Recorded data
□ □ □ □ □ □ □

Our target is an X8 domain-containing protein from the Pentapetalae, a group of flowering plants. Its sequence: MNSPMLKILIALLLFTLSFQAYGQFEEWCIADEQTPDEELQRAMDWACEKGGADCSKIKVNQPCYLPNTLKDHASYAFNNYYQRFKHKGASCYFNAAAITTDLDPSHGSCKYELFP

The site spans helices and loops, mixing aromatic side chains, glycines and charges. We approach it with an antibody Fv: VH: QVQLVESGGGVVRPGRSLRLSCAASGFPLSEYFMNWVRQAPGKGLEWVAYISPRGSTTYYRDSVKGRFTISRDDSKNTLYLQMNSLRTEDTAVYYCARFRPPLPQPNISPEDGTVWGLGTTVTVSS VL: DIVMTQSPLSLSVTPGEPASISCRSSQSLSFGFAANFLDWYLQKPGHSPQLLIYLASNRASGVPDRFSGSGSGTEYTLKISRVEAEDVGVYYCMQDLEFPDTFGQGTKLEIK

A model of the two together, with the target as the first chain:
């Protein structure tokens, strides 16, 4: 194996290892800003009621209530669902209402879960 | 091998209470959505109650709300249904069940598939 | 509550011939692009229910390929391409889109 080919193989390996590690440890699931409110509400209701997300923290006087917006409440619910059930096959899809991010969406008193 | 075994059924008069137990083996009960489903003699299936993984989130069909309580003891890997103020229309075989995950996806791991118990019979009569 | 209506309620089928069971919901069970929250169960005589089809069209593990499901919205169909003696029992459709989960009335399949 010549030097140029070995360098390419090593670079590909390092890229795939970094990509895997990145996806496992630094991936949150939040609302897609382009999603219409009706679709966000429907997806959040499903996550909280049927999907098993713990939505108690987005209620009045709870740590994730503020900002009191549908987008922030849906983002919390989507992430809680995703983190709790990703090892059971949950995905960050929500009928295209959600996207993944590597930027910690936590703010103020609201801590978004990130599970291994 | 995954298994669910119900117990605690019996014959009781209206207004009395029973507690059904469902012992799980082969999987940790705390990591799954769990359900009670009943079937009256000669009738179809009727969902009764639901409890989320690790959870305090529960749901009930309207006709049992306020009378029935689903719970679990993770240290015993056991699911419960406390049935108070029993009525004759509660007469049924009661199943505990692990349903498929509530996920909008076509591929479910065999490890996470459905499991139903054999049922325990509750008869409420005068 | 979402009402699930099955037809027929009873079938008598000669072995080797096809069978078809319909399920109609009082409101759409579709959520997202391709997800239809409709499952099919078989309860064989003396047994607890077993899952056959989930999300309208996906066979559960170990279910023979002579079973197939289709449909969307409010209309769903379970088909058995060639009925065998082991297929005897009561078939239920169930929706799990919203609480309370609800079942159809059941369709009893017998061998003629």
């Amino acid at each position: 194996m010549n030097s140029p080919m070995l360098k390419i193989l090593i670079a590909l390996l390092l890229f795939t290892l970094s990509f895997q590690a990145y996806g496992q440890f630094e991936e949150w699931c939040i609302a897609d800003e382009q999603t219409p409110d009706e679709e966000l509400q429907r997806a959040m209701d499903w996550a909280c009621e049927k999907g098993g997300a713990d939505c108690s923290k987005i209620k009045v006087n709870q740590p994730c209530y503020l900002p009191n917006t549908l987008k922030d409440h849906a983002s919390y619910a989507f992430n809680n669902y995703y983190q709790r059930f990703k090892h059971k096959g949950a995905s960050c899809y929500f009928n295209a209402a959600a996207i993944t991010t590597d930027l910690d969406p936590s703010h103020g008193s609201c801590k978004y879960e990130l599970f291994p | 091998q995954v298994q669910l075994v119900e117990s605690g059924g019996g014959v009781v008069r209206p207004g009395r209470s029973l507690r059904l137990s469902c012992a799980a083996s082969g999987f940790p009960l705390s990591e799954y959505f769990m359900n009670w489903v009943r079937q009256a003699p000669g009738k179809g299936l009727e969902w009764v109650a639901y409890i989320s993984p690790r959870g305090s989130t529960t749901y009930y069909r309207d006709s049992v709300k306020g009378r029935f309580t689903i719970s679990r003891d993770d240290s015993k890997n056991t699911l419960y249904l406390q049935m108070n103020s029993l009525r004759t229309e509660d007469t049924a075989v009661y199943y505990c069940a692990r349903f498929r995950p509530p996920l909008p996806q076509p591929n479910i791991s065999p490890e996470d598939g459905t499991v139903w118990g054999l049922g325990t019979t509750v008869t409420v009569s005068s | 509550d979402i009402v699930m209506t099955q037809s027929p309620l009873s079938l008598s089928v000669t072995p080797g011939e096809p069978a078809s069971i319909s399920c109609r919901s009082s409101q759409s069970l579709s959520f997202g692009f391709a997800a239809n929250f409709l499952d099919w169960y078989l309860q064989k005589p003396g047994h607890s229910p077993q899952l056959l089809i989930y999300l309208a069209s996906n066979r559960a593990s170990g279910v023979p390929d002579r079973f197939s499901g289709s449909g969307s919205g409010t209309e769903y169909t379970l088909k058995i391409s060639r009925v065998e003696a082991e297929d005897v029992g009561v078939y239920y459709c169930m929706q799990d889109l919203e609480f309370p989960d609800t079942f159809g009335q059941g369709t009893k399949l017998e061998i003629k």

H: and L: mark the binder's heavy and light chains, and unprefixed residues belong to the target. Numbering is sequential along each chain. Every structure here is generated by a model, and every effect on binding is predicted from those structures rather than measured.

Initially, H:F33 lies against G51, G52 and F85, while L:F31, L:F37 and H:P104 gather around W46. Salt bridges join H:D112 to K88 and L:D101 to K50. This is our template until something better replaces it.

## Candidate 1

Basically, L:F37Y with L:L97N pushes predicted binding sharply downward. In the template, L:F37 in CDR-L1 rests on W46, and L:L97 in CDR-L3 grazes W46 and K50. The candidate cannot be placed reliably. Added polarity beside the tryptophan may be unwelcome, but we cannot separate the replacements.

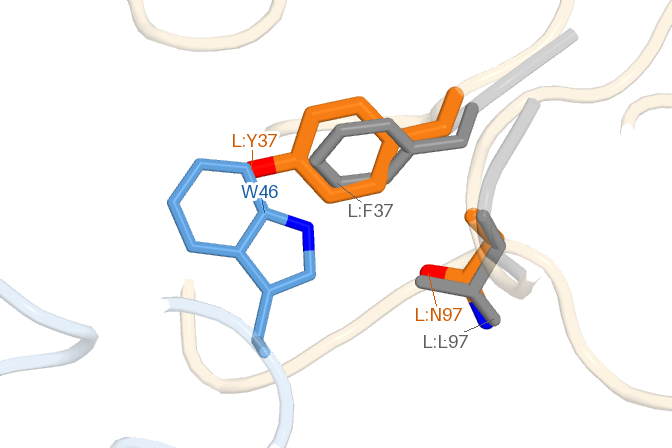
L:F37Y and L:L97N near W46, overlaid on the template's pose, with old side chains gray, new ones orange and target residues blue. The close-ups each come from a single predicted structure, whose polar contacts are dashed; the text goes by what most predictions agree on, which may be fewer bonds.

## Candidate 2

□ □ □ □ □ □ □

YOUR GOAL:
Print the records above exactly as they stand, but leave out the pictures.

SOLUTION FOR THIS EXERCISE:
Our target is an X8 domain-containing protein from the Pentapetalae, a group of flowering plants. Its sequence: MNSPMLKILIALLLFTLSFQAYGQFEEWCIADEQTPDEELQRAMDWACEKGGADCSKIKVNQPCYLPNTLKDHASYAFNNYYQRFKHKGASCYFNAAAITTDLDPSHGSCKYELFP

The site spans helices and loops, mixing aromatic side chains, glycines and charges. We approach it with an antibody Fv: VH: QVQLVESGGGVVRPGRSLRLSCAASGFPLSEYFMNWVRQAPGKGLEWVAYISPRGSTTYYRDSVKGRFTISRDDSKNTLYLQMNSLRTEDTAVYYCARFRPPLPQPNISPEDGTVWGLGTTVTVSS VL: DIVMTQSPLSLSVTPGEPASISCRSSQSLSFGFAANFLDWYLQKPGHSPQLLIYLASNRASGVPDRFSGSGSGTEYTLKISRVEAEDVGVYYCMQDLEFPDTFGQGTKLEIK

A model of the two together, with the target as the first chain:
């Protein structure tokens, strides 16, 4: 194996290892800003009621209530669902209402879960 | 091998209470959505109650709300249904069940598939 | 509550011939692009229910390929391409889109 080919193989390996590690440890699931409110509400209701997300923290006087917006409440619910059930096959899809991010969406008193 | 075994059924008069137990083996009960489903003699299936993984989130069909309580003891890997103020229309075989995950996806791991118990019979009569 | 209506309620089928069971919901069970929250169960005589089809069209593990499901919205169909003696029992459709989960009335399949 010549030097140029070995360098390419090593670079590909390092890229795939970094990509895997990145996806496992630094991936949150939040609302897609382009999603219409009706679709966000429907997806959040499903996550909280049927999907098993713990939505108690987005209620009045709870740590994730503020900002009191549908987008922030849906983002919390989507992430809680995703983190709790990703090892059971949950995905960050929500009928295209959600996207993944590597930027910690936590703010103020609201801590978004990130599970291994 | 995954298994669910119900117990605690019996014959009781209206207004009395029973507690059904469902012992799980082969999987940790705390990591799954769990359900009670009943079937009256000669009738179809009727969902009764639901409890989320690790959870305090529960749901009930309207006709049992306020009378029935689903719970679990993770240290015993056991699911419960406390049935108070029993009525004759509660007469049924009661199943505990692990349903498929509530996920909008076509591929479910065999490890996470459905499991139903054999049922325990509750008869409420005068 | 979402009402699930099955037809027929009873079938008598000669072995080797096809069978078809319909399920109609009082409101759409579709959520997202391709997800239809409709499952099919078989309860064989003396047994607890077993899952056959989930999300309208996906066979559960170990279910023979002579079973197939289709449909969307409010209309769903379970088909058995060639009925065998082991297929005897009561078939239920169930929706799990919203609480309370609800079942159809059941369709009893017998061998003629």
């Amino acid at each position: 194996m010549n030097s140029p080919m070995l360098k390419i193989l090593i670079a590909l390996l390092l890229f795939t290892l970094s990509f895997q590690a990145y996806g496992q440890f630094e991936e949150w699931c939040i609302a897609d800003e382009q999603t219409p409110d009706e679709e966000l509400q429907r997806a959040m209701d499903w996550a909280c009621e049927k999907g098993g997300a713990d939505c108690s923290k987005i209620k009045v006087n709870q740590p994730c209530y503020l900002p009191n917006t549908l987008k922030d409440h849906a983002s919390y619910a989507f992430n809680n669902y995703y983190q709790r059930f990703k090892h059971k096959g949950a995905s960050c899809y929500f009928n295209a209402a959600a996207i993944t991010t590597d930027l910690d969406p936590s703010h103020g008193s609201c801590k978004y879960e990130l599970f291994p | 091998q995954v298994q669910l075994v119900e117990s605690g059924g019996g014959v009781v008069r209206p207004g009395r209470s029973l507690r059904l137990s469902c012992a799980a083996s082969g999987f940790p009960l705390s990591e799954y959505f769990m359900n009670w489903v009943r079937q009256a003699p000669g009738k179809g299936l009727e969902w009764v109650a639901y409890i989320s993984p690790r959870g305090s989130t529960t749901y009930y069909r309207d006709s049992v709300k306020g009378r029935f309580t689903i719970s679990r003891d993770d240290s015993k890997n056991t699911l419960y249904l406390q049935m108070n103020s029993l009525r004759t229309e509660d007469t049924a075989v009661y199943y505990c069940a692990r349903f498929r995950p509530p996920l909008p996806q076509p591929n479910i791991s065999p490890e996470d598939g459905t499991v139903w118990g054999l049922g325990t019979t509750v008869t409420v009569s005068s | 509550d979402i009402v699930m209506t099955q037809s027929p309620l009873s079938l008598s089928v000669t072995p080797g011939e096809p069978a078809s069971i319909s399920c109609r919901s009082s409101q759409s069970l579709s959520f997202g692009f391709a997800a239809n929250f409709l499952d099919w169960y078989l309860q064989k005589p003396g047994h607890s229910p077993q899952l056959l089809i989930y999300l309208a069209s996906n066979r559960a593990s170990g279910v023979p390929d002579r079973f197939s499901g289709s449909g969307s919205g409010t209309e769903y169909t379970l088909k058995i391409s060639r009925v065998e003696a082991e297929d005897v029992g009561v078939y239920y459709c169930m929706q799990d889109l919203e609480f309370p989960d609800t079942f159809g009335q059941g369709t009893k399949l017998e061998i003629k």

H: and L: mark the binder's heavy and light chains, and unprefixed residues belong to the target. Numbering is sequential along each chain. Every structure here is generated by a model, and every effect on binding is predicted from those structures rather than measured.

Initially, H:F33 lies against G51, G52 and F85, while L:F31, L:F37 and H:P104 gather around W46. Salt bridges join H:D112 to K88 and L:D101 to K50. This is our template until something better replaces it.

## Candidate 1

Basically, L:F37Y with L:L97N pushes predicted binding sharply downward. In the template, L:F37 in CDR-L1 rests on W46, and L:L97 in CDR-L3 grazes W46 and K50. The candidate cannot be placed reliably. Added polarity beside the tryptophan may be unwelcome, but we cannot separate the replacements.

L:F37Y and L:L97N near W46, overlaid on the template's pose, with old side chains gray, new ones orange and target residues blue. The close-ups each come from a single predicted structure, whose polar contacts are dashed; the text goes by what most predictions agree on, which may be fewer bonds.

## Candidate 2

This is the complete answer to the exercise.